In October 2019 the icebreaker RV Polarstern sat trapped in thick sea ice atop the central Arctic Ocean—the only landmark in a vast expanse of nothingness. Another icebreaker, the Akademik Fedorov, approached it slowly, hauling a load of supplies and personnel. Scientists and crew lined the balconies of each ship, gripping the ice-crusted banisters as they peered across the void. They could see the smiling faces of their colleagues just feet away—but they were two time zones apart.
At the North Pole, 24 time zones collide at a single point, rendering them meaningless. It’s simultaneously all of Earth’s time zones and none of them. There are no boundaries of any kind in this abyss, in part because there is no land and no people. The sun rises and sets just once per year, so “time of day” is irrelevant as well.

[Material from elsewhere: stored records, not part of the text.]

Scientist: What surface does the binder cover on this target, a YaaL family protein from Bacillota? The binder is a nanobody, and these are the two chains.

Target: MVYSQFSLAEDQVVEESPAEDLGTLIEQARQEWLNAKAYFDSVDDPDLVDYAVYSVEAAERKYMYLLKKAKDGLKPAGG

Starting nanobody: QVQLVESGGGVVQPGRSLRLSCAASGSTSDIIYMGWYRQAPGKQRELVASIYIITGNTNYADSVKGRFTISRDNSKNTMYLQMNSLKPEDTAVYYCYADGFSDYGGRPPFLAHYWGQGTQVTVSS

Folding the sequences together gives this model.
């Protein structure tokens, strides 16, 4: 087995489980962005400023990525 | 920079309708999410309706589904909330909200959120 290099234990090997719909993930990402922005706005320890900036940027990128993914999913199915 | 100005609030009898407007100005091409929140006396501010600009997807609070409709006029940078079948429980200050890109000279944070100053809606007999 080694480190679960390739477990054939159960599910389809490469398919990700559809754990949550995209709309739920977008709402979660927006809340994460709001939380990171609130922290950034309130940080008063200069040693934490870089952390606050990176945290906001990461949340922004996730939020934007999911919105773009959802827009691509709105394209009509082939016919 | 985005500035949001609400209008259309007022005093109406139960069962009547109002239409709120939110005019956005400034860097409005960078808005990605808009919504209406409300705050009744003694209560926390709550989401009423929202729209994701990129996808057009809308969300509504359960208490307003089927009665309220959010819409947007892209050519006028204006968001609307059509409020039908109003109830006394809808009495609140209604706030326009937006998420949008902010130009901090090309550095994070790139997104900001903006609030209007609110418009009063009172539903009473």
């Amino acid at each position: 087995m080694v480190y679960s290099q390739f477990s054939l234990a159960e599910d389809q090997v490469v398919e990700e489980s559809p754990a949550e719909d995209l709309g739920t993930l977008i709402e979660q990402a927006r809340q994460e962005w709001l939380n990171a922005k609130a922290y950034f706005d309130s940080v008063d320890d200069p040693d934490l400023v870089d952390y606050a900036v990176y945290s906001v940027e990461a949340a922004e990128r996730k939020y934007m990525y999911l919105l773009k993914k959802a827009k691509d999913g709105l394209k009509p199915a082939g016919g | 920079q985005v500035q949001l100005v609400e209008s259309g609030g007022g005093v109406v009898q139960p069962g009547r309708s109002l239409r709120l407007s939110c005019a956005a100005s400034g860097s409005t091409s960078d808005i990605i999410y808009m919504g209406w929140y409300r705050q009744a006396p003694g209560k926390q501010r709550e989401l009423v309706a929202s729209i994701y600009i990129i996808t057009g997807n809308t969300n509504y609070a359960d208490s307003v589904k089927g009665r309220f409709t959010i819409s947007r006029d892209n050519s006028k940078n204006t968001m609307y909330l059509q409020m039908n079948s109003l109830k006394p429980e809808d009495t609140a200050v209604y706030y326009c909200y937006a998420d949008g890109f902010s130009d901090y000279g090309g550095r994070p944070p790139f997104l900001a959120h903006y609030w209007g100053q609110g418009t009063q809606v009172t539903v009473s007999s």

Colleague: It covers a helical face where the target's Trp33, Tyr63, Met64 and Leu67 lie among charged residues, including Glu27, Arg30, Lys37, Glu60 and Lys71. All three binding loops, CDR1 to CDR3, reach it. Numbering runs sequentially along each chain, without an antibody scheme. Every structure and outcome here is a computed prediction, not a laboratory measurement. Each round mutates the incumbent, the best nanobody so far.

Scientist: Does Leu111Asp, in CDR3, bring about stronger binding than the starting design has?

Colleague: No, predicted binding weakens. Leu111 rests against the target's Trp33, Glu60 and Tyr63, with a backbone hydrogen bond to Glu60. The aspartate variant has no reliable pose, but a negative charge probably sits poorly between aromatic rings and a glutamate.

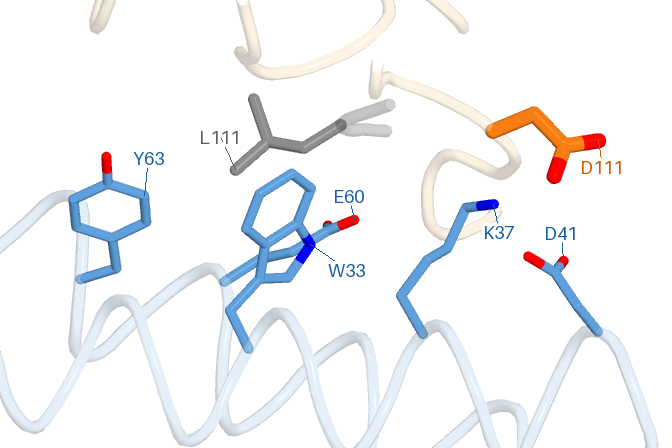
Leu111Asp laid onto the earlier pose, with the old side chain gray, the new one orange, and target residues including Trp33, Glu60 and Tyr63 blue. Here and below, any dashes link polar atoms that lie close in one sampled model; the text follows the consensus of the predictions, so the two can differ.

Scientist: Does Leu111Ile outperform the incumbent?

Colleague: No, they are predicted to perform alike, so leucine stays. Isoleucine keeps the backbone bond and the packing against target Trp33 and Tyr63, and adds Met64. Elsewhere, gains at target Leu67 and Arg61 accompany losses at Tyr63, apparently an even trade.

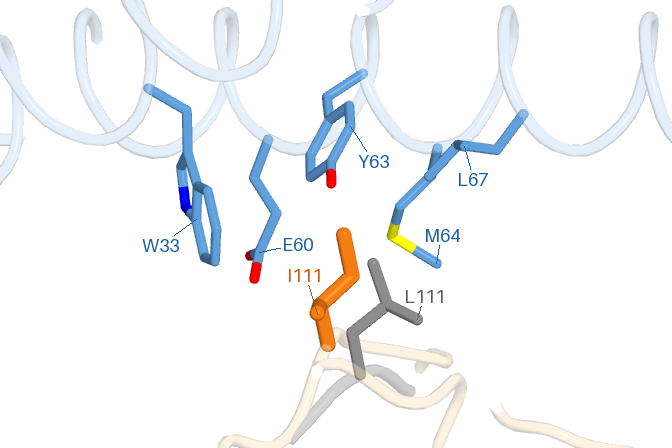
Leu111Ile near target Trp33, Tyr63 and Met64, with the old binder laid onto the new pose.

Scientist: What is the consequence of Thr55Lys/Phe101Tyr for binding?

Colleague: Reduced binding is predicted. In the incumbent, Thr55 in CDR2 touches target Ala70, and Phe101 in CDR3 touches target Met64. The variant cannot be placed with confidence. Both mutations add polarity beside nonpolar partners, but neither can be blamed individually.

Yet there rests the Polarstern, deliberately locked in ice for a year to measure all aspects of that ice, the ocean beneath it and the sky above. The ship is filled with 100 people from 20 countries, drifting at the mercy of the ice floe, farther from civilization than the International Space Station. I’ve been supporting communications for the mission remotely from landlocked Colorado, where time is stable. My world is a bewildering contrast to the alien one the ship’s scientists are living and working in—where time functions and feels different than anywhere else on the planet
The person who wrote that article did a wonderful job of communicating something completely alien to the average reader--No markers of time! Farther from civilization than the Space Station!--in a short evocative passage. Kudos.